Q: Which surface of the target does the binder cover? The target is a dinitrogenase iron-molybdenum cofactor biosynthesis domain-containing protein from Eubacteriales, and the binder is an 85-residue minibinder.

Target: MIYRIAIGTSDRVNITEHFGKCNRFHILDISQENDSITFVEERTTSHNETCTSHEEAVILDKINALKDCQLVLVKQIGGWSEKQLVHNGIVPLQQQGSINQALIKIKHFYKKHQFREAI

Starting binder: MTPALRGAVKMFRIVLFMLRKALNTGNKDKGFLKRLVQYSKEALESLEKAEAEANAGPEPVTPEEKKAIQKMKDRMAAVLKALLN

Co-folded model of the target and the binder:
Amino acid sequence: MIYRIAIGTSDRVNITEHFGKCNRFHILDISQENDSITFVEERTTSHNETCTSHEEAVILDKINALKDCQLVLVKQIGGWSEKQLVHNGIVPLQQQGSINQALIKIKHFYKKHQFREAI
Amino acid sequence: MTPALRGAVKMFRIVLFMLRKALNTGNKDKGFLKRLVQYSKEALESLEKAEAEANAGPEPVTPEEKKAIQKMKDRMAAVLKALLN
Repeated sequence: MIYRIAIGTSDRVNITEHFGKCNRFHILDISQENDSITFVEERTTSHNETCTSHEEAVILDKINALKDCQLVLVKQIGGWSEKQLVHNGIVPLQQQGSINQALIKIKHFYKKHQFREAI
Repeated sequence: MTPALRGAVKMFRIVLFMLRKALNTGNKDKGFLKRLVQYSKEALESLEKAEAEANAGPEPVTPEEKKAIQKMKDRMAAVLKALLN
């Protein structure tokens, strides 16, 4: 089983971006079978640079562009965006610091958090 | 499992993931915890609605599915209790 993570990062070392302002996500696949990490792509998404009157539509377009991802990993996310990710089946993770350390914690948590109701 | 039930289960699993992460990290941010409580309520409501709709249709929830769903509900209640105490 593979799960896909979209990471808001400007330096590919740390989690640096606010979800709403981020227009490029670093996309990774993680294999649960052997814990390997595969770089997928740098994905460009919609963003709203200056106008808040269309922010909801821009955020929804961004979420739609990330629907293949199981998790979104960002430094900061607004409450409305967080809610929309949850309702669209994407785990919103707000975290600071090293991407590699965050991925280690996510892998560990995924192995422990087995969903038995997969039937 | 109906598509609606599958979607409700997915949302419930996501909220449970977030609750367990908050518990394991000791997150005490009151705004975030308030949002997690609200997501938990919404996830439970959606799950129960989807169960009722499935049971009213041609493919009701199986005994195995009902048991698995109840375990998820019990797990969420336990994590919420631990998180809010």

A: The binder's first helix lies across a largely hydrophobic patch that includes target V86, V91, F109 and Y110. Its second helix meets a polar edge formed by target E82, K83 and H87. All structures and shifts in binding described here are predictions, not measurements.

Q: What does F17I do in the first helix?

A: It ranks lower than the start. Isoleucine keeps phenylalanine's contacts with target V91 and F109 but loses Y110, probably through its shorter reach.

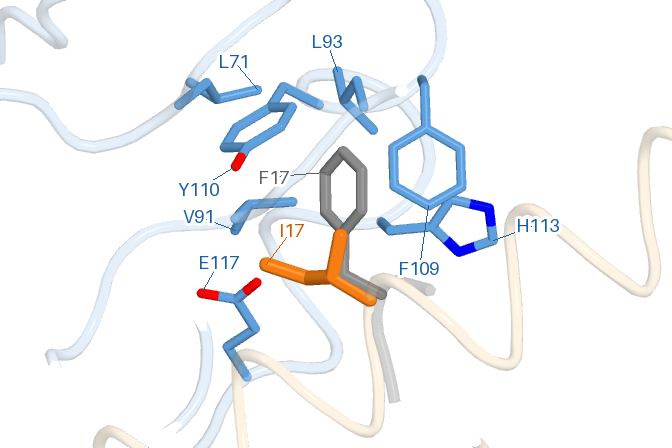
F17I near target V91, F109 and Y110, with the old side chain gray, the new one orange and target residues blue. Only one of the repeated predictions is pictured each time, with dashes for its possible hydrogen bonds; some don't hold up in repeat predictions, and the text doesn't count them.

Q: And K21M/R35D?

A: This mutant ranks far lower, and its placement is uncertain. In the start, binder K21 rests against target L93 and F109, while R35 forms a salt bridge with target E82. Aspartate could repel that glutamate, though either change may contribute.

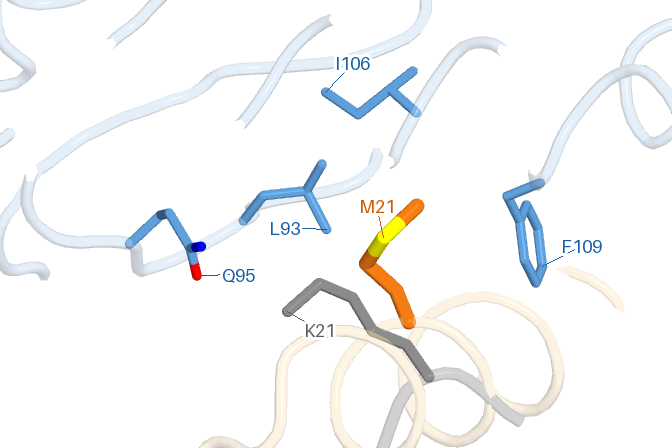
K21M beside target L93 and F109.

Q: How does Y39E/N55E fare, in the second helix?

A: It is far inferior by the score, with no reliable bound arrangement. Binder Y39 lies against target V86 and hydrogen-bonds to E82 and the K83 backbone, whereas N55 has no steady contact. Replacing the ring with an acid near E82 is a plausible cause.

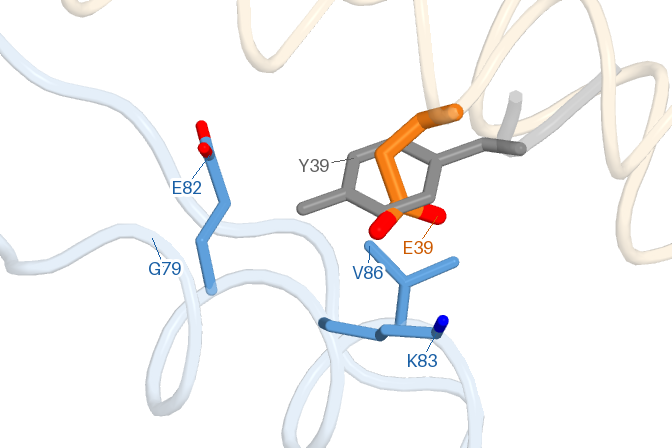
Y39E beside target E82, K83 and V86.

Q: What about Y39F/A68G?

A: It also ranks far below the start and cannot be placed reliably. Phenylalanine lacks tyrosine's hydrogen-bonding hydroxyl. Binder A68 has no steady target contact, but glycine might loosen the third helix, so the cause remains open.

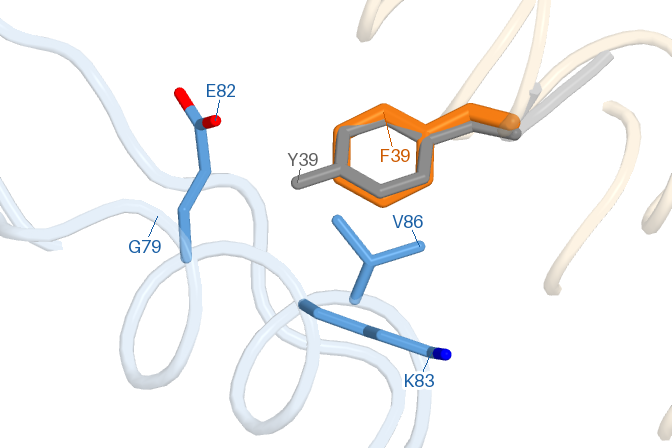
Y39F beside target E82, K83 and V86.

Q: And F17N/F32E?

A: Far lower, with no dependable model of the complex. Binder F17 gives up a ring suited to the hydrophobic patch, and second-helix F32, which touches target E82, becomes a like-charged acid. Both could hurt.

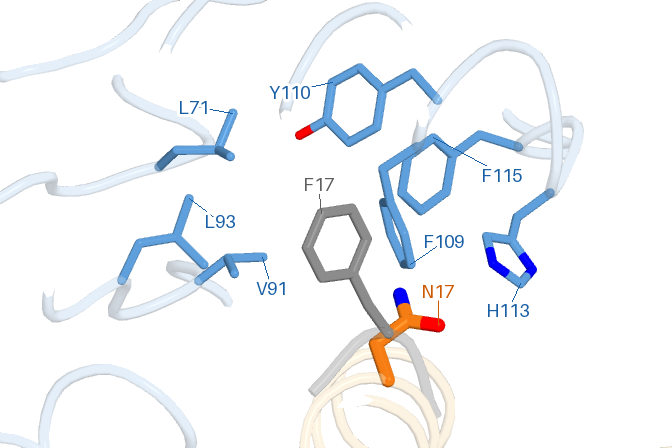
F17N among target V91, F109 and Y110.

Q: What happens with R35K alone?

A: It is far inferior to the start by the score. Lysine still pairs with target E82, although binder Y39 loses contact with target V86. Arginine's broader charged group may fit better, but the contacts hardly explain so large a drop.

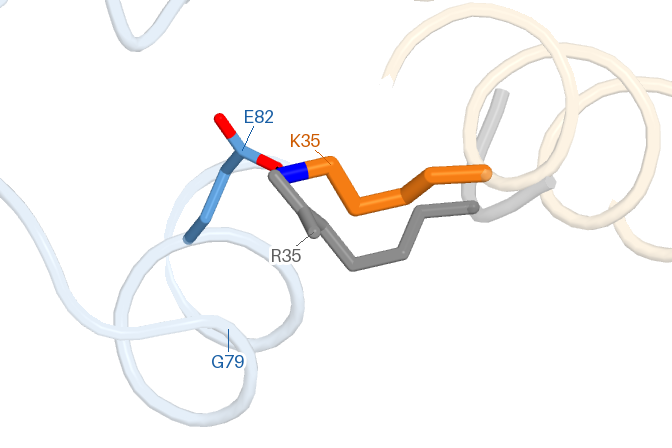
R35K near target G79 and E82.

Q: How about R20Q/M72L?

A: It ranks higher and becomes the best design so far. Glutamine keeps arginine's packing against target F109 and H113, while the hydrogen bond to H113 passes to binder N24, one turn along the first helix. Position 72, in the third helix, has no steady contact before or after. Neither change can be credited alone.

== The task ==
Give all the entries again exactly, dropping each picture.

== Written response ==
Q: Which surface of the target does the binder cover? The target is a dinitrogenase iron-molybdenum cofactor biosynthesis domain-containing protein from Eubacteriales, and the binder is an 85-residue minibinder.

Target: MIYRIAIGTSDRVNITEHFGKCNRFHILDISQENDSITFVEERTTSHNETCTSHEEAVILDKINALKDCQLVLVKQIGGWSEKQLVHNGIVPLQQQGSINQALIKIKHFYKKHQFREAI

Starting binder: MTPALRGAVKMFRIVLFMLRKALNTGNKDKGFLKRLVQYSKEALESLEKAEAEANAGPEPVTPEEKKAIQKMKDRMAAVLKALLN

Co-folded model of the target and the binder:
Amino acid sequence: MIYRIAIGTSDRVNITEHFGKCNRFHILDISQENDSITFVEERTTSHNETCTSHEEAVILDKINALKDCQLVLVKQIGGWSEKQLVHNGIVPLQQQGSINQALIKIKHFYKKHQFREAI
Amino acid sequence: MTPALRGAVKMFRIVLFMLRKALNTGNKDKGFLKRLVQYSKEALESLEKAEAEANAGPEPVTPEEKKAIQKMKDRMAAVLKALLN
Repeated sequence: MIYRIAIGTSDRVNITEHFGKCNRFHILDISQENDSITFVEERTTSHNETCTSHEEAVILDKINALKDCQLVLVKQIGGWSEKQLVHNGIVPLQQQGSINQALIKIKHFYKKHQFREAI
Repeated sequence: MTPALRGAVKMFRIVLFMLRKALNTGNKDKGFLKRLVQYSKEALESLEKAEAEANAGPEPVTPEEKKAIQKMKDRMAAVLKALLN
């Protein structure tokens, strides 16, 4: 089983971006079978640079562009965006610091958090 | 499992993931915890609605599915209790 993570990062070392302002996500696949990490792509998404009157539509377009991802990993996310990710089946993770350390914690948590109701 | 039930289960699993992460990290941010409580309520409501709709249709929830769903509900209640105490 593979799960896909979209990471808001400007330096590919740390989690640096606010979800709403981020227009490029670093996309990774993680294999649960052997814990390997595969770089997928740098994905460009919609963003709203200056106008808040269309922010909801821009955020929804961004979420739609990330629907293949199981998790979104960002430094900061607004409450409305967080809610929309949850309702669209994407785990919103707000975290600071090293991407590699965050991925280690996510892998560990995924192995422990087995969903038995997969039937 | 109906598509609606599958979607409700997915949302419930996501909220449970977030609750367990908050518990394991000791997150005490009151705004975030308030949002997690609200997501938990919404996830439970959606799950129960989807169960009722499935049971009213041609493919009701199986005994195995009902048991698995109840375990998820019990797990969420336990994590919420631990998180809010």

A: The binder's first helix lies across a largely hydrophobic patch that includes target V86, V91, F109 and Y110. Its second helix meets a polar edge formed by target E82, K83 and H87. All structures and shifts in binding described here are predictions, not measurements.

Q: What does F17I do in the first helix?

A: It ranks lower than the start. Isoleucine keeps phenylalanine's contacts with target V91 and F109 but loses Y110, probably through its shorter reach.

F17I near target V91, F109 and Y110, with the old side chain gray, the new one orange and target residues blue. Only one of the repeated predictions is pictured each time, with dashes for its possible hydrogen bonds; some don't hold up in repeat predictions, and the text doesn't count them.

Q: And K21M/R35D?

A: This mutant ranks far lower, and its placement is uncertain. In the start, binder K21 rests against target L93 and F109, while R35 forms a salt bridge with target E82. Aspartate could repel that glutamate, though either change may contribute.

K21M beside target L93 and F109.

Q: How does Y39E/N55E fare, in the second helix?

A: It is far inferior by the score, with no reliable bound arrangement. Binder Y39 lies against target V86 and hydrogen-bonds to E82 and the K83 backbone, whereas N55 has no steady contact. Replacing the ring with an acid near E82 is a plausible cause.

Y39E beside target E82, K83 and V86.

Q: What about Y39F/A68G?

A: It also ranks far below the start and cannot be placed reliably. Phenylalanine lacks tyrosine's hydrogen-bonding hydroxyl. Binder A68 has no steady target contact, but glycine might loosen the third helix, so the cause remains open.

Y39F beside target E82, K83 and V86.

Q: And F17N/F32E?

A: Far lower, with no dependable model of the complex. Binder F17 gives up a ring suited to the hydrophobic patch, and second-helix F32, which touches target E82, becomes a like-charged acid. Both could hurt.

F17N among target V91, F109 and Y110.

Q: What happens with R35K alone?

A: It is far inferior to the start by the score. Lysine still pairs with target E82, although binder Y39 loses contact with target V86. Arginine's broader charged group may fit better, but the contacts hardly explain so large a drop.

R35K near target G79 and E82.

Q: How about R20Q/M72L?

A: It ranks higher and becomes the best design so far. Glutamine keeps arginine's packing against target F109 and H113, while the hydrogen bond to H113 passes to binder N24, one turn along the first helix. Position 72, in the third helix, has no steady contact before or after. Neither change can be credited alone.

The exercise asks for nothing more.